What can you do to close the performance gap in your business?

Know that your people are your business.  More than your strategy, your marketing plan, or your systems, people are the key to your success.  To transform your business, transform your people.

Getting your people to work together in a powerful way, taking personal responsibility for their own performance, as well as that of the overall business, will generate measurable improvement every time.  The secret lies in making sure that everyone—including you—is aligned and committed to a high say/do ratio to results.  

Here are 5 key disciplines to make this happen

1.  Include everyone in your top team in the creation of the real plan that’s going to drive the business for the next year.  They have a chance to let you know how things look from their perspective and you have the benefit of their experience and insight.  We’ve learned time and again the truth of the adage that people will not destroy what they have helped to create.

2.  Review what happened in the past and learn from it.  Start with a thorough review of the past year—what did we achieve together and where did we fail?

First focus on achievements—just the good news.  It’s easy to focus on issues and problems to the exclusion of achievements and successes.

Then consider those areas where you came short of your goals.  This exercise has nothing to do with pointing fingers and everything to do with creating a realistic picture of the current status of the team and the business.

Finally, discover the lessons from what happened and align on the top three that would make the most difference to your success.

3.  Examine limiting assumptions and shift them.  The most challenging job is to tackle the limiting beliefs that drive the entire business—they shape culture.  You’ve got to shift limiting attitudes or paradigms to those that generate the culture and vision you want to produce together.  The right attitude generates excitement, commitment and buy-in that shows in every area of their work as individuals and as a team.
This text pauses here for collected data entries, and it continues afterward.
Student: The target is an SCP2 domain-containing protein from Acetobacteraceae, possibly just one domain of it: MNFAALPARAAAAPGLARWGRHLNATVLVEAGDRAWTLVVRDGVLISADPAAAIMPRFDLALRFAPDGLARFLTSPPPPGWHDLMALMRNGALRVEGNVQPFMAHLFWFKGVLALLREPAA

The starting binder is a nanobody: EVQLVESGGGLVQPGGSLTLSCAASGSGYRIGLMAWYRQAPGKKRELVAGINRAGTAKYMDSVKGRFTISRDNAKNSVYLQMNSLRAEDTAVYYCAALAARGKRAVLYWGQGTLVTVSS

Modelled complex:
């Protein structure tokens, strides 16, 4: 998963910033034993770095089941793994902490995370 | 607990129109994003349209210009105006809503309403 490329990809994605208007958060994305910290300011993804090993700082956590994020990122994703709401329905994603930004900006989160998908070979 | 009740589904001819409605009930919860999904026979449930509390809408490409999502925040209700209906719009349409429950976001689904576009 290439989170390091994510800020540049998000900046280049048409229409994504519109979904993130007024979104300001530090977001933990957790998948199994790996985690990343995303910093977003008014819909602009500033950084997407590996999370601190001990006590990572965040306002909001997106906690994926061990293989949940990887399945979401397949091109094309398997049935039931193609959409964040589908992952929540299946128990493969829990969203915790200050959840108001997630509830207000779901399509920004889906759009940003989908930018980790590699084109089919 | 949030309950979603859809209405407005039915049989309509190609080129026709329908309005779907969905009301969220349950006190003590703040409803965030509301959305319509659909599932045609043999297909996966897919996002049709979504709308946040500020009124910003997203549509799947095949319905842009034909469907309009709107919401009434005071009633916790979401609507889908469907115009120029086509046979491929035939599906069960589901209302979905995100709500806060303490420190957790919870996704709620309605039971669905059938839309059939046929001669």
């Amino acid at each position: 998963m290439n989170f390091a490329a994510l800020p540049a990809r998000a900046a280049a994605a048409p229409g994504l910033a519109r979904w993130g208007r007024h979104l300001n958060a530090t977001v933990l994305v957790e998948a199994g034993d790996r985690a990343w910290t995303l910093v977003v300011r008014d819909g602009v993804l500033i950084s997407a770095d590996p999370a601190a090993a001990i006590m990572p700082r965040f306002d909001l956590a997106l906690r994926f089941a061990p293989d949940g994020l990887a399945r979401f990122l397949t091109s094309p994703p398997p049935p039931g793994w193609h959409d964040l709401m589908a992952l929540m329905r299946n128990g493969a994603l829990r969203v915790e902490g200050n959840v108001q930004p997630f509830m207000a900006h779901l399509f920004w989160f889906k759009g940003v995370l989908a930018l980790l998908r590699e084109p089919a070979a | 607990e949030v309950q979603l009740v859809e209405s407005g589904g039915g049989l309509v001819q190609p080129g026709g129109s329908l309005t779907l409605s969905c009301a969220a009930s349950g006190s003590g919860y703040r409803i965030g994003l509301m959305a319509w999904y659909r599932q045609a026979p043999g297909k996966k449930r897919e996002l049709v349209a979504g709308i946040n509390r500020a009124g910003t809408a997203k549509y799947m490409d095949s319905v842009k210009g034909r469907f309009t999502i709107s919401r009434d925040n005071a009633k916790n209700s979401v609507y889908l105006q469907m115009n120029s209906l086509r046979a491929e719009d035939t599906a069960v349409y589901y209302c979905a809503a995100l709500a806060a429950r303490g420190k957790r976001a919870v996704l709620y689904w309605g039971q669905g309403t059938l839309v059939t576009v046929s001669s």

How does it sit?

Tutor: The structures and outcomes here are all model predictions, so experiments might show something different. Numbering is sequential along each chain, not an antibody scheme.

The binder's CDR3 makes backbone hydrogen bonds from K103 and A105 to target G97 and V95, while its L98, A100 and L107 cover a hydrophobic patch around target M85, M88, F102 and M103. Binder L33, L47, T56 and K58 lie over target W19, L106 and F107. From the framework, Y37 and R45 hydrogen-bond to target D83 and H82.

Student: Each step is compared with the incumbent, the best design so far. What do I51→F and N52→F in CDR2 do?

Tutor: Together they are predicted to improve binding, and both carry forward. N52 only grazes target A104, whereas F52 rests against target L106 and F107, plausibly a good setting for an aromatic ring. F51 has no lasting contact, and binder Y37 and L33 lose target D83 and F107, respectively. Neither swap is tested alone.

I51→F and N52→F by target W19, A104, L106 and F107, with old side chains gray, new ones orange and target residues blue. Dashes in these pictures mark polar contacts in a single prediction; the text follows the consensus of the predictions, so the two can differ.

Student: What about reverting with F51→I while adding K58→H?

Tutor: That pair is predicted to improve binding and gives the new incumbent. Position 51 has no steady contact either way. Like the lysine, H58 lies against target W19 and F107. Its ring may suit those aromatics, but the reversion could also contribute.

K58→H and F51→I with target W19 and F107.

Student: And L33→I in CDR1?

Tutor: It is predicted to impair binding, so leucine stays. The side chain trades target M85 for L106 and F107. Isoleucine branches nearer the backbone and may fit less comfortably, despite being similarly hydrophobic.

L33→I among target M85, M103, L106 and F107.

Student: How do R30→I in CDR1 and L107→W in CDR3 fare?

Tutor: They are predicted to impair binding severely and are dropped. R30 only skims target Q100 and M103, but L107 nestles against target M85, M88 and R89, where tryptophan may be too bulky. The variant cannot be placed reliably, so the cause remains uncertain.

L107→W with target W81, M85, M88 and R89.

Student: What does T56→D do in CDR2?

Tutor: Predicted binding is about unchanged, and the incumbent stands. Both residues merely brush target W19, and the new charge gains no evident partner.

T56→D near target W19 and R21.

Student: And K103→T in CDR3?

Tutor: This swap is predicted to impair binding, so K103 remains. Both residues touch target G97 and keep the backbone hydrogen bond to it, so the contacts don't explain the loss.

4.  Align on the top team priorities at every level of the business.  Ask each person on the top team to identify the one or two priorities for their area of responsibility and to present those to the entire team and explain their choices.  Once all the goals have been presented, together select the top ten goals for the year.  Although all goals may be pursued, your team will benefit from a focus on the ten that most ensure overall success.

5.  Establish monthly review sessions to monitor progress and learn from what happens.  Anyone can make a plan, but executing it to get the desired results is where the breakdown usually occurs.  The most important discipline to ensure success—no matter what—is a monthly review session that checks progress against the plan.  This is what drives teams to produce results.